▸ DIRECTIONS FOR THIS TASK:
In the entries that follow, the lines from the one with "Glutamate 57 to lysine among" through the one with "## Aspartate 46 to threonine" are the ones to write out, exactly and with both ends included. Nothing else should appear.
[[ EXERCISE INPUTS, beginning ]]
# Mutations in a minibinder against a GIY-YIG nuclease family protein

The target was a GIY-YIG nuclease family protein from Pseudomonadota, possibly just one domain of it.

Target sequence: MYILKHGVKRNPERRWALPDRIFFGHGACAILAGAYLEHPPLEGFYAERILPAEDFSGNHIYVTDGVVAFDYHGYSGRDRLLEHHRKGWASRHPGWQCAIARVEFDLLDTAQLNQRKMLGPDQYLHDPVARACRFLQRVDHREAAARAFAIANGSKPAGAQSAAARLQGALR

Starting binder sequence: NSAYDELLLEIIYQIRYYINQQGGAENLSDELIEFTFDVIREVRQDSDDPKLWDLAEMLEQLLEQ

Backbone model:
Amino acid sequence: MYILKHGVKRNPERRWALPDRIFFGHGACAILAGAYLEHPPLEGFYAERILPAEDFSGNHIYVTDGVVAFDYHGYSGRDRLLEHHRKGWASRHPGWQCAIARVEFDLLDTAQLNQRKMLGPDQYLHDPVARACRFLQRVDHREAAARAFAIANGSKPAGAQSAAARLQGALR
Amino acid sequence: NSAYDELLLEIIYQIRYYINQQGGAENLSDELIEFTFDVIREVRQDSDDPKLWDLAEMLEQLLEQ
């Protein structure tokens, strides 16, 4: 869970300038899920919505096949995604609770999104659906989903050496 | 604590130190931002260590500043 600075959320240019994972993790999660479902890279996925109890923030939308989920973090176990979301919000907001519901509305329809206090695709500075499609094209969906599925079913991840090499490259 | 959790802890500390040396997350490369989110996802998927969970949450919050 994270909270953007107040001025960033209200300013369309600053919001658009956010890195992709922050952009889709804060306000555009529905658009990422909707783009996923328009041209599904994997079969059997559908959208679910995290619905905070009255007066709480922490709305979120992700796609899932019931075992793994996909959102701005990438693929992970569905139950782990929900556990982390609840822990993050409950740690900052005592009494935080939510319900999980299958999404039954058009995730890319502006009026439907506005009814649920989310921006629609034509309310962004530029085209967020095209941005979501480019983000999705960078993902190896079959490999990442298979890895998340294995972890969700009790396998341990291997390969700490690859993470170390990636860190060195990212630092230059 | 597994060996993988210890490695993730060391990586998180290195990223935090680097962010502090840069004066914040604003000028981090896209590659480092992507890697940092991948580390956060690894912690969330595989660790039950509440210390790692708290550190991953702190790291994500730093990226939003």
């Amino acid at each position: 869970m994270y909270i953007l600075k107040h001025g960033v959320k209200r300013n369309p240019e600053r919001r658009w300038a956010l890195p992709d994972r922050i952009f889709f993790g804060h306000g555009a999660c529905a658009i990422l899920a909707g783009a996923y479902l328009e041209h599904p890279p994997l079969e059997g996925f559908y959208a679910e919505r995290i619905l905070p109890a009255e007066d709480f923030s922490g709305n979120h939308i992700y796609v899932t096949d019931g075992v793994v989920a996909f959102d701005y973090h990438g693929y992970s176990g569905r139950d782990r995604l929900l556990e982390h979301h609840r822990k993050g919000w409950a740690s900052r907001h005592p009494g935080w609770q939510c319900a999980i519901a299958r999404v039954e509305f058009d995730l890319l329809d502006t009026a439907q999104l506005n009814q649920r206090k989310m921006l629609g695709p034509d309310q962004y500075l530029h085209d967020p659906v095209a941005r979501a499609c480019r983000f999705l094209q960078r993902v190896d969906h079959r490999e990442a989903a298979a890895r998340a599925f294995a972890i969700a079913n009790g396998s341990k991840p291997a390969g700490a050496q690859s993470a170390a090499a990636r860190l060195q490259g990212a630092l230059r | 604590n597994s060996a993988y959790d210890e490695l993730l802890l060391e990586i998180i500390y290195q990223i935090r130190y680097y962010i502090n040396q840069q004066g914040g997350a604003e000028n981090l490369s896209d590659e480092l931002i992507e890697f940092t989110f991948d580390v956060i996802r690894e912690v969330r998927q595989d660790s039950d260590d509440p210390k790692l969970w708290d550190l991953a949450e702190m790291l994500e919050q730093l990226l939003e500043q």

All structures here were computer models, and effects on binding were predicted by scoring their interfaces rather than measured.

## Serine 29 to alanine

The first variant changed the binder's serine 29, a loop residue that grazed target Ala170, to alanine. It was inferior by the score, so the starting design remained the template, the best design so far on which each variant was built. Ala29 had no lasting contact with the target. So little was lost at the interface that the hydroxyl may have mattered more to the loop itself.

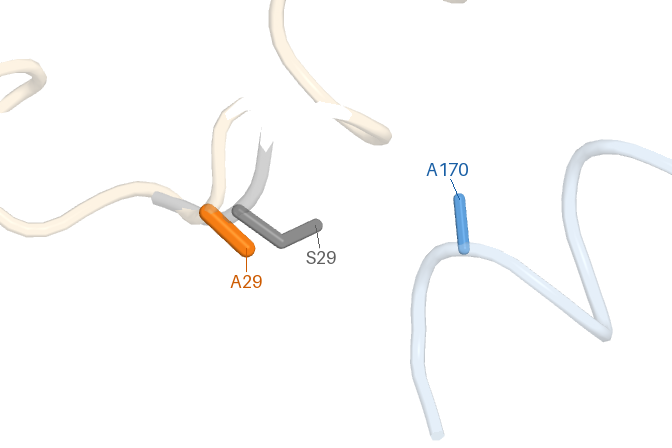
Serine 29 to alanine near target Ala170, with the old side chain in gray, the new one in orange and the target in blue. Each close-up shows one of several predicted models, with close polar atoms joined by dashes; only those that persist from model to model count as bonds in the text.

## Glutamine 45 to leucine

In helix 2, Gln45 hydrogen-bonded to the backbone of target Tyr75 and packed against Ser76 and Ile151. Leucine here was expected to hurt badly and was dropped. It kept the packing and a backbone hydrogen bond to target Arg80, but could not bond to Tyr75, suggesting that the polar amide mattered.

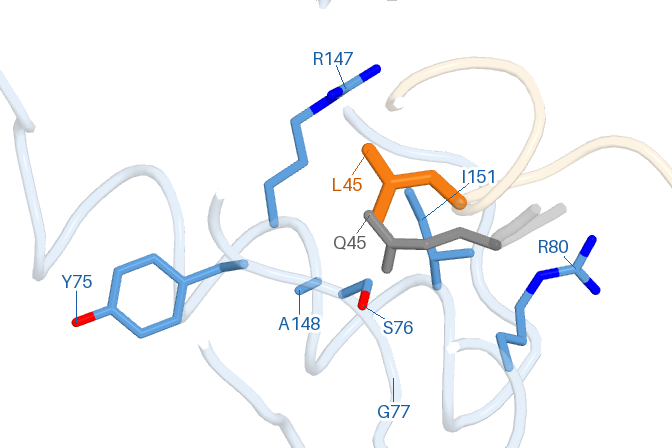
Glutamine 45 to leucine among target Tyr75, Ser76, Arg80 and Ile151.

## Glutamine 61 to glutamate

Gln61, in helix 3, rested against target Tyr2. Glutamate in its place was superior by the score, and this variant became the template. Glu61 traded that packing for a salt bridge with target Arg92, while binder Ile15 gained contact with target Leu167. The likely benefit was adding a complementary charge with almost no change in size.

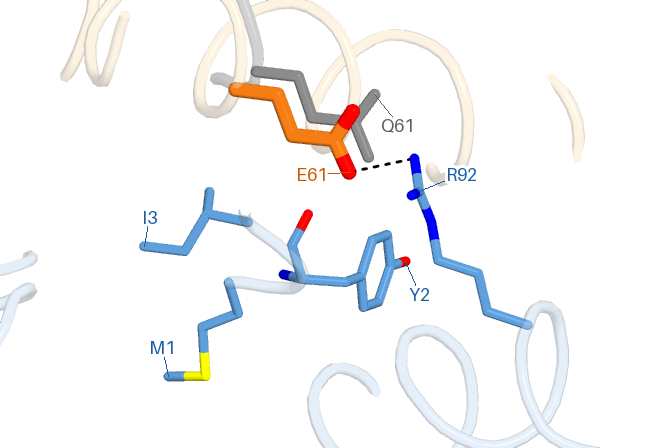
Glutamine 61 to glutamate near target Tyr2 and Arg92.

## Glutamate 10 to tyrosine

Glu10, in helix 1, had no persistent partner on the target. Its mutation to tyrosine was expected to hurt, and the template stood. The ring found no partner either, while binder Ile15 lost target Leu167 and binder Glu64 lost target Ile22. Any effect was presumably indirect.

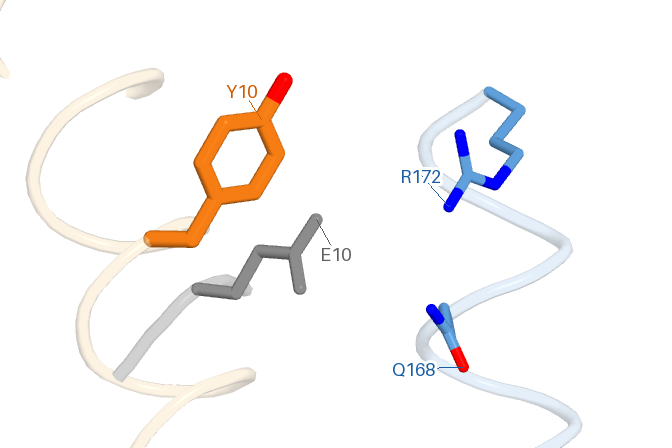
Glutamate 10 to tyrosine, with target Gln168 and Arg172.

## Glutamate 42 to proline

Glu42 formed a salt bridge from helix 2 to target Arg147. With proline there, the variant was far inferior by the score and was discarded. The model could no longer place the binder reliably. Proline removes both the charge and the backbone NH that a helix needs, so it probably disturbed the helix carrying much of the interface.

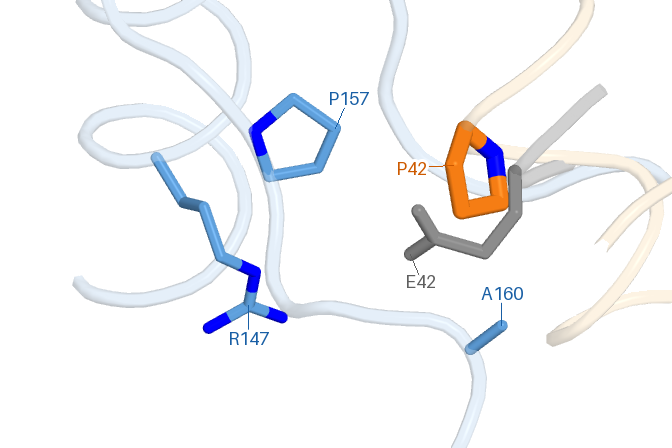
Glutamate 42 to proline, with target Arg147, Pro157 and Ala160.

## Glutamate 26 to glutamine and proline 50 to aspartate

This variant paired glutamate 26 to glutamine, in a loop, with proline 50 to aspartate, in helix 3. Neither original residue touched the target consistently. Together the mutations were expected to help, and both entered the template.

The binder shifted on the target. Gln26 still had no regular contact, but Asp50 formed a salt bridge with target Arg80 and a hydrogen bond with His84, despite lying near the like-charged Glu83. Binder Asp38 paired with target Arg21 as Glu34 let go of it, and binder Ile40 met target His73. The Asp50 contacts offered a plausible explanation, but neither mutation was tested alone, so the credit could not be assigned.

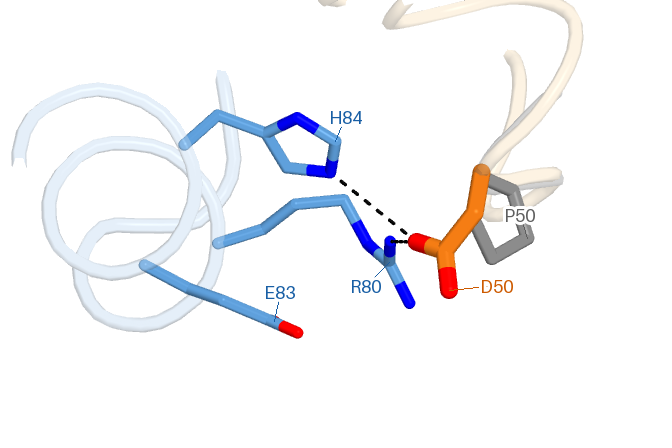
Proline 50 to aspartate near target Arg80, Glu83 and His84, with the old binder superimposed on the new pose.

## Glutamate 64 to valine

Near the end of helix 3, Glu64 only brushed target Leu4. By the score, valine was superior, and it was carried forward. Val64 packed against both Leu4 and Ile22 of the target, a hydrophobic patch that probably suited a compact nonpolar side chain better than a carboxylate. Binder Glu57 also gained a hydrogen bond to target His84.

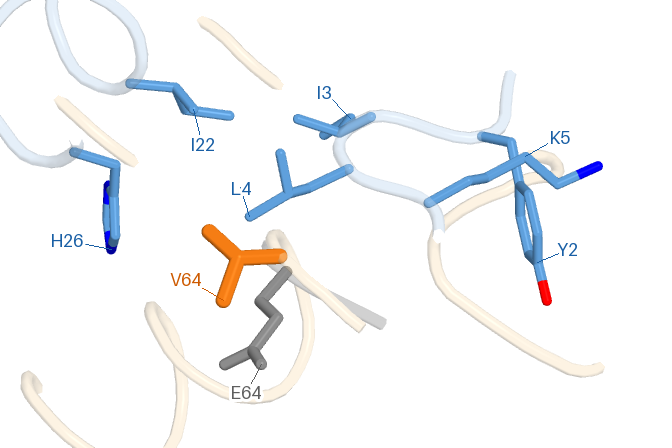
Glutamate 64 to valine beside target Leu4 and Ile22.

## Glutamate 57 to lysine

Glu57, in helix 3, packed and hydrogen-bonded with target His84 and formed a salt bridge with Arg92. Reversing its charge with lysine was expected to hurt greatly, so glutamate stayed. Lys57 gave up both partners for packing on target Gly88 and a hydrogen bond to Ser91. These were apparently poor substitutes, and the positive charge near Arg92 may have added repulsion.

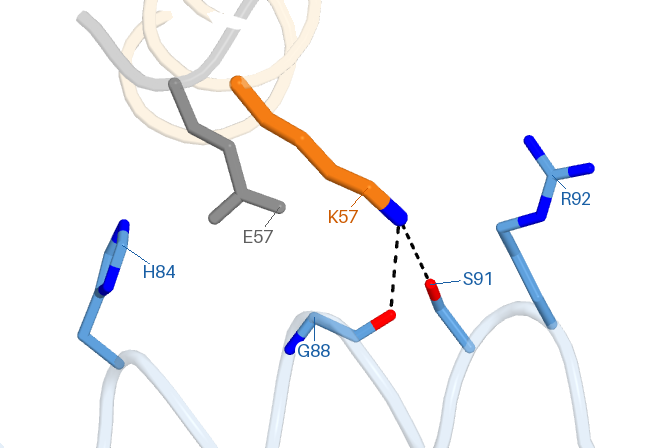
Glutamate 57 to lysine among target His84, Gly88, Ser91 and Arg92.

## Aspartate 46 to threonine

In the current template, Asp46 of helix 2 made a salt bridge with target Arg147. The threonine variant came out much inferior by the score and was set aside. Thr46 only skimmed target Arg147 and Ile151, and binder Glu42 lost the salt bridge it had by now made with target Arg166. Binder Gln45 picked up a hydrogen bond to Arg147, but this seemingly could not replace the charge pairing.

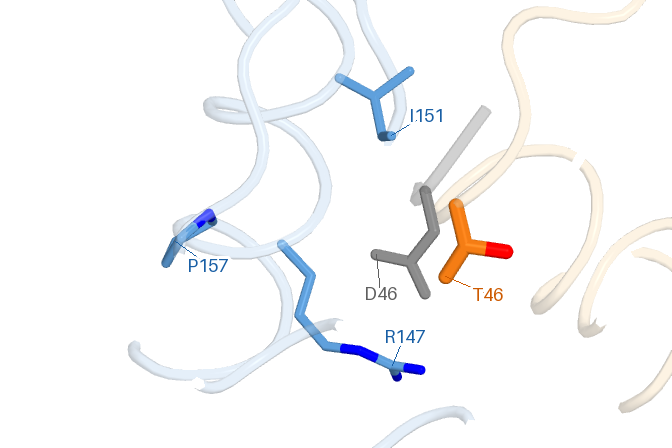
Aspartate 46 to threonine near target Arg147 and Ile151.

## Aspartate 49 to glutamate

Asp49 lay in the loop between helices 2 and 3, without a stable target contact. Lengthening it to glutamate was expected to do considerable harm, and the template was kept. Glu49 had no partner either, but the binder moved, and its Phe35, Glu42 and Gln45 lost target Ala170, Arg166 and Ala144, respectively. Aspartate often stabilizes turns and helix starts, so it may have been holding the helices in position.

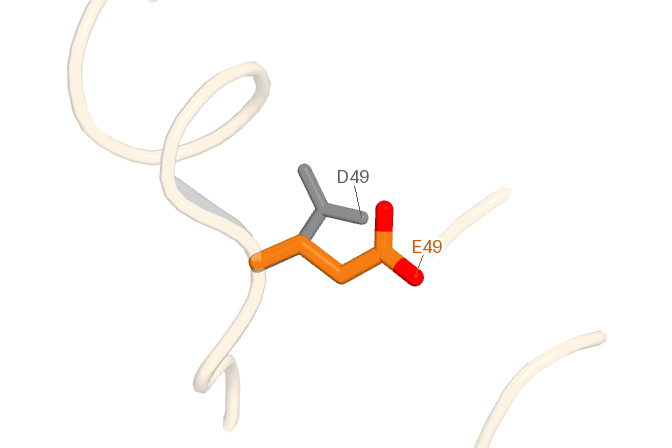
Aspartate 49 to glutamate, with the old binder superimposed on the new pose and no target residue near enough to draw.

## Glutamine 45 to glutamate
[[ EXERCISE INPUTS, end ]]
▸ REPLY TO THE EXERCISE:
Glutamate 57 to lysine among target His84, Gly88, Ser91 and Arg92.

## Aspartate 46 to threonine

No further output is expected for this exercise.